私が棚経を始めたのは小学校の頃からだったが、あの頃はこういう光景は皆無だった。
縁側には雨戸が開けてあって、坊主のための一畳ほどの御座が敷かれてあった。
時代が変わって経済も発展して暮らしも楽に豊かになってきたのだろうが、そのことで大事な何かが消えてなくなってしまったこともある気がする。
お仏壇の前に座ると、そのお宅のご先祖さまがどの程度大事にされているかがだいたい分かる。と同時に、御本尊様の安座されている意味がどれほど理解されているかが解る。
さすがに、お年寄りが健在のお宅はおおむねキチンとしている。共稼ぎで昼間が留守のお宅や、婚期を逃したオヤジの独居だと悲惨なものだ。それに、年に1回、お盆の2・3日だけ家を開けて風を通す程度の、ほぼ空き家状態のお宅のお仏壇は目も当てられない。わりと小奇麗にお仏壇が整頓されて、昔の写真が並べられて故人の好物がお供えしてあったりしてどことなく生活感が漂っていたりするのは後家さんの一人暮らしだったりする。
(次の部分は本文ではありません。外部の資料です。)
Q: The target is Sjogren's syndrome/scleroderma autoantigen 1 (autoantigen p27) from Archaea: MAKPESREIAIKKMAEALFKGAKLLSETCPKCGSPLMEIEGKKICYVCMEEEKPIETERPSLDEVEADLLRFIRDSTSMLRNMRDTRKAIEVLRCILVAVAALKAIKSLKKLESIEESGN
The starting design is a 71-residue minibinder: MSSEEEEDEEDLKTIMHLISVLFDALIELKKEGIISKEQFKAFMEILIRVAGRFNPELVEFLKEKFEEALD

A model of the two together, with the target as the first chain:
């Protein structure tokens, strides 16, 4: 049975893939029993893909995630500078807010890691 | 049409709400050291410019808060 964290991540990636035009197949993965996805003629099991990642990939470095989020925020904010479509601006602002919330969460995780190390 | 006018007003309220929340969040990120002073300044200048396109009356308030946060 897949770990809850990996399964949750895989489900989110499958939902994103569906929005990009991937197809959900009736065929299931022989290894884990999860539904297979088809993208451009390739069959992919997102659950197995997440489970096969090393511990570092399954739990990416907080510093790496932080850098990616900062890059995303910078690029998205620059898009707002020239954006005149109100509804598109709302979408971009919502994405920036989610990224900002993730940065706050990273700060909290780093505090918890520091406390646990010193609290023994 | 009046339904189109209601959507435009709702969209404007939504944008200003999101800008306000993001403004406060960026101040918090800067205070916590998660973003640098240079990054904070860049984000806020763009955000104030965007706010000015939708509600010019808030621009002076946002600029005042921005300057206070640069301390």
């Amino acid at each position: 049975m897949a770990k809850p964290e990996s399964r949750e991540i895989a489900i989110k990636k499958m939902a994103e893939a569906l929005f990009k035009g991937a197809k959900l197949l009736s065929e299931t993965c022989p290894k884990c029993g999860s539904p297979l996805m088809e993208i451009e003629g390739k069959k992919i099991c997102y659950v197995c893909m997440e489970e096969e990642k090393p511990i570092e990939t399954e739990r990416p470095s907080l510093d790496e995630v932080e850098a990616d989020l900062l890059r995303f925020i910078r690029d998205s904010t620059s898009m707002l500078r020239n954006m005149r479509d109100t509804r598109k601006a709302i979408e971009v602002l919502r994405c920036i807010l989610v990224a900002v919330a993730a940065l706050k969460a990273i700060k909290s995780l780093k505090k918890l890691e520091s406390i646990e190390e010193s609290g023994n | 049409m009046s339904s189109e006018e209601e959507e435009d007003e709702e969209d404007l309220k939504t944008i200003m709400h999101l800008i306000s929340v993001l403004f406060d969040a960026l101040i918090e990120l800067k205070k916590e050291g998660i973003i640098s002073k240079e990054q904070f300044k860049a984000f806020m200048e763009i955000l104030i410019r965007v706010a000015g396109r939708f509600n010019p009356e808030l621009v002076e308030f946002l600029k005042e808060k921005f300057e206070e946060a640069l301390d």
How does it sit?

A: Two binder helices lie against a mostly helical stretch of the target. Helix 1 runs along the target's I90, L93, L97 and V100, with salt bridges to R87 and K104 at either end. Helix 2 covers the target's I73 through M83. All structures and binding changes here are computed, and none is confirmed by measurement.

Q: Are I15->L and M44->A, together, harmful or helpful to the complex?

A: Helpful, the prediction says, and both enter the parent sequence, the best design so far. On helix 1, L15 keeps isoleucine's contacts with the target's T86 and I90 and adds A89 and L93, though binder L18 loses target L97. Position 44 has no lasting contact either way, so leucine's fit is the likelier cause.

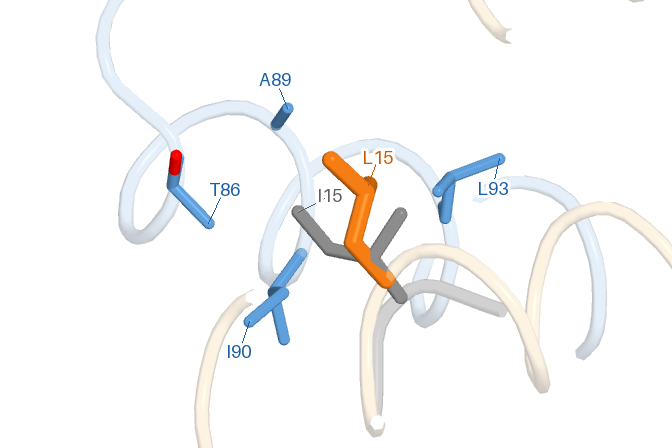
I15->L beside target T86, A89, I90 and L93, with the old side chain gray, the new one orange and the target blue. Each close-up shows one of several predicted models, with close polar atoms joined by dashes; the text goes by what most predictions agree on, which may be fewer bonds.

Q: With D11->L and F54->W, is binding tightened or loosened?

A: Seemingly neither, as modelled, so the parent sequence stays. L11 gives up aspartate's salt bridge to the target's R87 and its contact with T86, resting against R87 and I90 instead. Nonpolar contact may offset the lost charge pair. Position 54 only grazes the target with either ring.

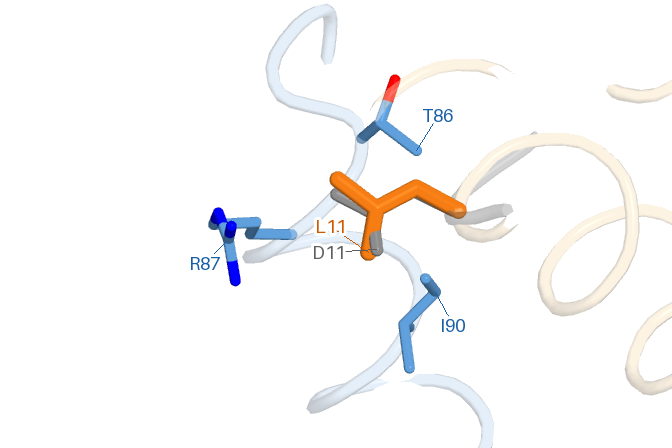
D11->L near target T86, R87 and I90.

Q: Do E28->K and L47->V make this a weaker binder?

坊主というのは見なくて良いようなその家の暮らしぶりをどこかしら覗き見しているようなところもある。中には、そういう他人の内情を喜々としておしゃべりするような坊主もいたりして、聞くに堪えないこともある。どちらかというと、私はそういうことが嫌いな方だからかなりなストレスになってしまう。万善寺の庫裡をネグラにしているマイママもそういう野次馬的会話が大好きで、私が棚経から帰ると、やたらに根掘り葉掘りしつこく聞いてくる。そういうことがほぼ1ヶ月近く毎日のように続くから耐えられない。

憲正さんがいなくなってから2年目の夏を迎えている。今年は、1周忌の法事の前に墓石を建立した。万善寺の墓地は、雑木林が茂る里山の一角にあって、これだけ暑い夏でもひんやりとして気持ちがいい。
棚経が終わって、少し休憩して、墓掃除に出かけた。
まだ日が高いうちは、山の獣も昼寝をしている頃だからクマやイノシシに襲われることも無いだろうが、この近年はやたらとアチコチでクマの出没情報が飛び交っているし、寺の裏山は昔から彼らの通り道になっているところもあるから、安心はできない。
だから今年は、全く美人じゃないけど歌が上手くてそれなりにキュートなKellie Pickierおねえさまのカントリー・ロックをBluetoothSpeakerへ飛ばしてガンガン鳴らした。万善寺歴代住職の大和尚さんや、たくさんの役僧亡僧さんもさぞかしうるさかっただろう。
墓掃除をしていつも思うことだが、寺の墓地は雑草がはびこることも殆どないし、とても綺麗だ。きっと仏様の功徳が墓地全体に行き渡っているのだろう。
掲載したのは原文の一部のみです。